Feu le pont Maurice-Richard

Le 6 novembre 2014

On apprenait aujourd’hui que le gouvernement fédéral renonçait à appeler le nouveau pont Champlain du nom d’une vedette de hockey, soit Maurice Richard.

Au bénéfice de nos lecteurs européens, rappelons les faits.

Un des ponts qui permettent aux automobilistes d’entrer ou de sortir de l’île de Montréal s’appelle le pont Champlain, du nom de celui qui fut officieusement le premier gouverneur de la Nouvelle-France.

Ce pont est de propriété fédérale, c’est-à-dire qu’il appartient au gouvernement central du Canada. On doit le remplacer en raison de son vieillissement prématuré.

Il y a quelques jours, on apprenait l’intention du gouvernement fédéral de nommer le nouveau pont « Maurice-Richard », du nom d’un hockeyeur célèbre.

La rumeur à ce sujet a déclenché une vive controverse, ce qui m’a incité à écrire un texte à ce sujet.

Soumis il y a deux jours au quotidien Le Devoir, ce texte — qui prédisait le recul du gouvernement à ce sujet — est devenu caduc en raison de la tournure des événements.

Parce que je déteste écrire pour rien, voici le texte que j’avais rédigé.

Il n’y aura pas de pont Maurice-Richard

À l’époque où Maurice Richard était une vedette, le Canadien de Montréal était une formation composée essentiellement d’athlètes canadiens francophones et anglophones travaillant de concert à remporter la victoire.

Mais ce n’est pas ce club — modèle historique de l’unité nationale — qui pourrait porter le nom du nouveau pont de Montréal : c’est plutôt un de ses athlètes.

Hockeyeur remarquable, Maurice Richard a néanmoins été l’objet de décisions injustes et a livré malgré lui un combat contre l’establishment anglophone et raciste de la National Hockey Leage, combat qui devait provoquer à Montréal une émeute demeurée légendaire.
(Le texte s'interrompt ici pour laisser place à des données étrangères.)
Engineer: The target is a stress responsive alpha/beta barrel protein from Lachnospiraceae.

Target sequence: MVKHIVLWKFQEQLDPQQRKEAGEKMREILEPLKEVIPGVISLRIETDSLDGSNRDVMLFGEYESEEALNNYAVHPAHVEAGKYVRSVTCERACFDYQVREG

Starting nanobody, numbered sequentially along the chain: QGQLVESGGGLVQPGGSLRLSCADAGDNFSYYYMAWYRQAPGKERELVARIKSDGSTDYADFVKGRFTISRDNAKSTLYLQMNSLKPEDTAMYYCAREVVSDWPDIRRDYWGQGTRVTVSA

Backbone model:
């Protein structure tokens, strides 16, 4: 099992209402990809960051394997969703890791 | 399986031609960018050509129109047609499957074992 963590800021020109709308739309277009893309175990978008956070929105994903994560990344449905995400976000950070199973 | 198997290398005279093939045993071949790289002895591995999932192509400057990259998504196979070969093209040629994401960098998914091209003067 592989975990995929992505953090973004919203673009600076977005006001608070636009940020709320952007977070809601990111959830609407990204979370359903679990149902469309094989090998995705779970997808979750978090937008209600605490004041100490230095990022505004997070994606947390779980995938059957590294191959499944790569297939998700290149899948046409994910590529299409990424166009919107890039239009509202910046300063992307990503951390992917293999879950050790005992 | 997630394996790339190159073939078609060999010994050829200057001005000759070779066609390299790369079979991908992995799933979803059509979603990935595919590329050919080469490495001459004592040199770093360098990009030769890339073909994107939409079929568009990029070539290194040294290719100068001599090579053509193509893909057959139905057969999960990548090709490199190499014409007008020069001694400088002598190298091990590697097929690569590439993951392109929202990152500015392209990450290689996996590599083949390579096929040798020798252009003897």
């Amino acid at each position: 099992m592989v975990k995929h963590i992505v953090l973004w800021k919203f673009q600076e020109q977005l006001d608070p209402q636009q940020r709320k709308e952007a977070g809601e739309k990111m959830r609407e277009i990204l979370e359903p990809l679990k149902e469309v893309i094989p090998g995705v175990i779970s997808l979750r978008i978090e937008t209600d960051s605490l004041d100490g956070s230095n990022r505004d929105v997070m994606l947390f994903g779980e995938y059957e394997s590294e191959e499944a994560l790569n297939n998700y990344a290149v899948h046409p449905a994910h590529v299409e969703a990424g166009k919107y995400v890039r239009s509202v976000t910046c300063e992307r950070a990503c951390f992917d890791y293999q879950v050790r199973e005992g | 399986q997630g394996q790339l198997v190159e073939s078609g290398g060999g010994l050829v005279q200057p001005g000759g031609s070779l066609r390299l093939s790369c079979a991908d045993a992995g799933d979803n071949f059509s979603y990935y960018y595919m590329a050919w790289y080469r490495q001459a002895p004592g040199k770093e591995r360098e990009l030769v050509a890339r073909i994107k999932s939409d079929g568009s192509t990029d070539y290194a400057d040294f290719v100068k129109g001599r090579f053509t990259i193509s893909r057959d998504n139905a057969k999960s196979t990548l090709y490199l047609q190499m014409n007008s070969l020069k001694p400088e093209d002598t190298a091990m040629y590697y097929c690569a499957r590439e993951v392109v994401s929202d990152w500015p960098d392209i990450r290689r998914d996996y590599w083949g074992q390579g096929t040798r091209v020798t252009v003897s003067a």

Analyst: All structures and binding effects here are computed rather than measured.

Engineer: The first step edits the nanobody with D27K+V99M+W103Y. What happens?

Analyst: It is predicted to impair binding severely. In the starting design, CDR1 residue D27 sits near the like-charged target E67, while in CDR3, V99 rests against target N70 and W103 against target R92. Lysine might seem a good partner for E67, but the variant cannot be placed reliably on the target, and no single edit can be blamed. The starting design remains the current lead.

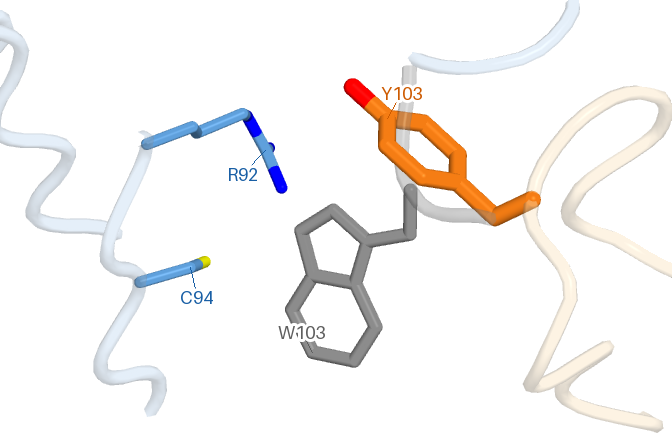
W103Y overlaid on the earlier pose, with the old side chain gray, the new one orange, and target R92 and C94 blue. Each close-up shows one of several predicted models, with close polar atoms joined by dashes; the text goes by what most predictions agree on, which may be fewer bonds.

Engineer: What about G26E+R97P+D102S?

À une époque où le nationalisme québécois ne pouvait pas s’exprimer par le biais d’institutions politiques, cet accès de violence fut une échappatoire à la frustration des émeutiers face à la discrimination quotidienne dont ils étaient l’objet.

Pour la très grande majorité de ses admirateurs, Maurice Richard symbolisait le combat du petit Canadien français contre les « maudits Anglais » qui cherchaient à l’humilier et à le dompter.

Que le gouvernement Harper ait songé à nommer ainsi le nouveau pont de Montréal — même si ce choix n’a pas été confirmé — illustre le populisme de ce gouvernement (ce qui n’est pas un défaut), mais également une profonde méconnaissance de l’histoire du Québec.

Dans son empressement à oblitérer les signes de la colonisation française au pays — afin de magnifier sans doute les bénéfices de la colonisation anglaise dont il est l’héritier — le gouvernement Harper a commis l’imprudence de proposer un choix qui se prête aisément à la récupération idéologique de la part des mouvements indépendantistes du Québec.

Voilà pourquoi ce choix est totalement inacceptable du point de vue fédéraliste. Conséquemment, il est impossible que ce choix soit retenu.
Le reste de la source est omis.